[About this exercise] Below are the records; copy out every line that holds the word "does".

• • • • • • •

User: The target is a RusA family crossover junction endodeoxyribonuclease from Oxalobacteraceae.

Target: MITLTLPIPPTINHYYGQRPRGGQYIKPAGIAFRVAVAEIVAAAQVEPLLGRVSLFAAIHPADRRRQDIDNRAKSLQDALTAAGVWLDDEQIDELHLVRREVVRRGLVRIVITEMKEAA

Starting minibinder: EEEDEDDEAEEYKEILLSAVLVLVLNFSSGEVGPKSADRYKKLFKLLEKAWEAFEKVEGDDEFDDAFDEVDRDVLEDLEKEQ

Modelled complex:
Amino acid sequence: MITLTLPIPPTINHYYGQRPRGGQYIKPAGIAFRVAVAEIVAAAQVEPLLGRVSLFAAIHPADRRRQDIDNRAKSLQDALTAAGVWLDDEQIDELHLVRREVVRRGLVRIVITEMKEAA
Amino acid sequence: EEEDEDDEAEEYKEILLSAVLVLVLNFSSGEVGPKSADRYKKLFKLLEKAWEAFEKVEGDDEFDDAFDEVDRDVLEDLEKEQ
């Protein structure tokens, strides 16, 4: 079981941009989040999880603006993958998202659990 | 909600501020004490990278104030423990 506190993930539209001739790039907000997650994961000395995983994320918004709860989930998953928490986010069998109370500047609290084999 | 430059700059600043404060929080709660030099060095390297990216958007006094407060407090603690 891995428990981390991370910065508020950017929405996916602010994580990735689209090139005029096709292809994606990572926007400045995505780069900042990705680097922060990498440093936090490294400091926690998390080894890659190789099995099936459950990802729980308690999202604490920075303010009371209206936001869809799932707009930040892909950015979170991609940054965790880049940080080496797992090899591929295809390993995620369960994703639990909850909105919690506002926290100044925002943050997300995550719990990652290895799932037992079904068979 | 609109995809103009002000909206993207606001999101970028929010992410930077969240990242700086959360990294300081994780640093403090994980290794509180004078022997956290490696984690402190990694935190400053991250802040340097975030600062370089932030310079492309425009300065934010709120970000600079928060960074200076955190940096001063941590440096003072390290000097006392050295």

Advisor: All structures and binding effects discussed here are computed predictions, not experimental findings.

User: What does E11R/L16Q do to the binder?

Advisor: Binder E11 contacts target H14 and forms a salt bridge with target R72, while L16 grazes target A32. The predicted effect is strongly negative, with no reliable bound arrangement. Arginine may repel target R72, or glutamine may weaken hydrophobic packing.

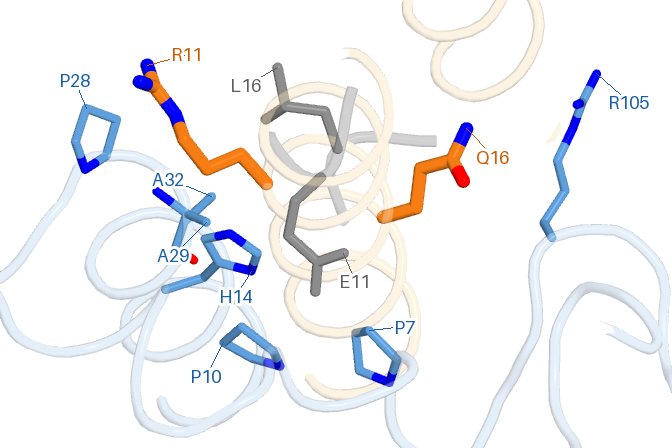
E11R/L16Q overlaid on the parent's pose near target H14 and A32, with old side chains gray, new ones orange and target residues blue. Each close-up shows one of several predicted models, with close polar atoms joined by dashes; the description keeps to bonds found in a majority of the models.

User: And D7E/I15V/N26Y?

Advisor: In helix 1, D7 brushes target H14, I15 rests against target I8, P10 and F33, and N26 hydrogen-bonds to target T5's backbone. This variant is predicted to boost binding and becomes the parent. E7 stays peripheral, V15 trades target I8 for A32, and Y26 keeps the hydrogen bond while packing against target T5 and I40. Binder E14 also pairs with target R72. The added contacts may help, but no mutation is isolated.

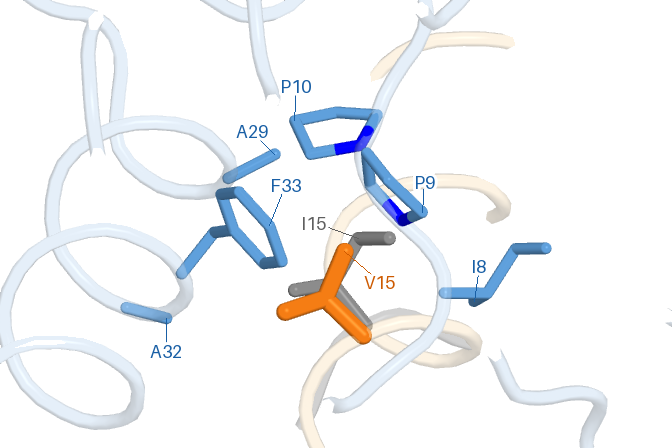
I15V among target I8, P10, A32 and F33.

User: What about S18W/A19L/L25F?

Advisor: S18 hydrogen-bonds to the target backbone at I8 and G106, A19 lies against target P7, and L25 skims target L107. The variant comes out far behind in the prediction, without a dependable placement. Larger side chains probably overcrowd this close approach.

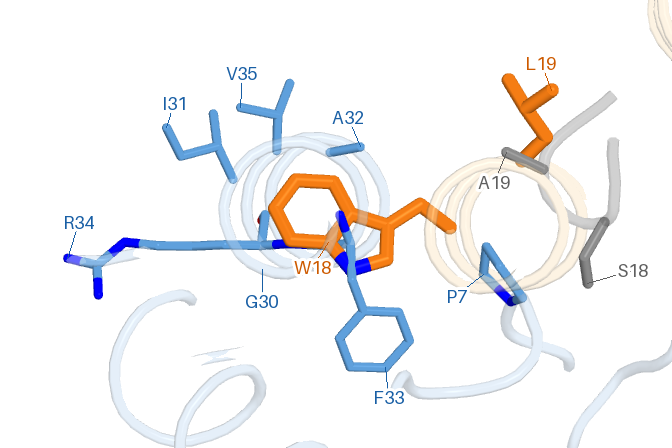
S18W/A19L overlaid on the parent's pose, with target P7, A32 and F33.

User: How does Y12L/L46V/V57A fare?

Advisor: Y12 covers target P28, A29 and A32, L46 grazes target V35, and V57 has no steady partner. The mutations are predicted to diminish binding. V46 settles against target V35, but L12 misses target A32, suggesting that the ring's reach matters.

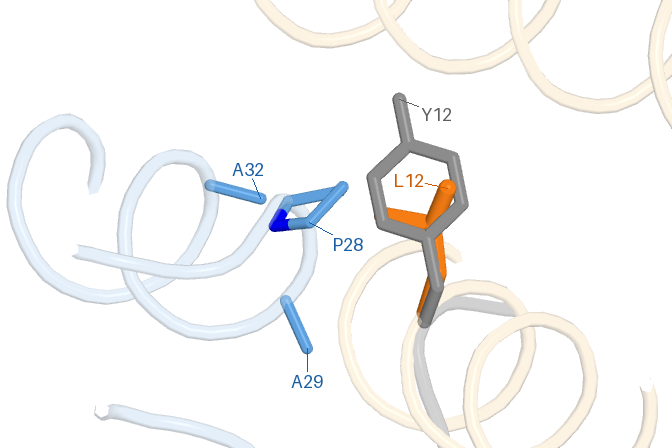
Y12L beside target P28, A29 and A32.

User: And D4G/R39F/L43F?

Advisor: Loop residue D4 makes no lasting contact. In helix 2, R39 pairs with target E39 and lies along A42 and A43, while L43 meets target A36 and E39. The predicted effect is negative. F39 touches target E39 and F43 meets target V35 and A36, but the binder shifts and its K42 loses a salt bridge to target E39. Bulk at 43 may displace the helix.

• • • • • • •

[Answer space]
User: What does E11R/L16Q do to the binder?
User: How does Y12L/L46V/V57A fare?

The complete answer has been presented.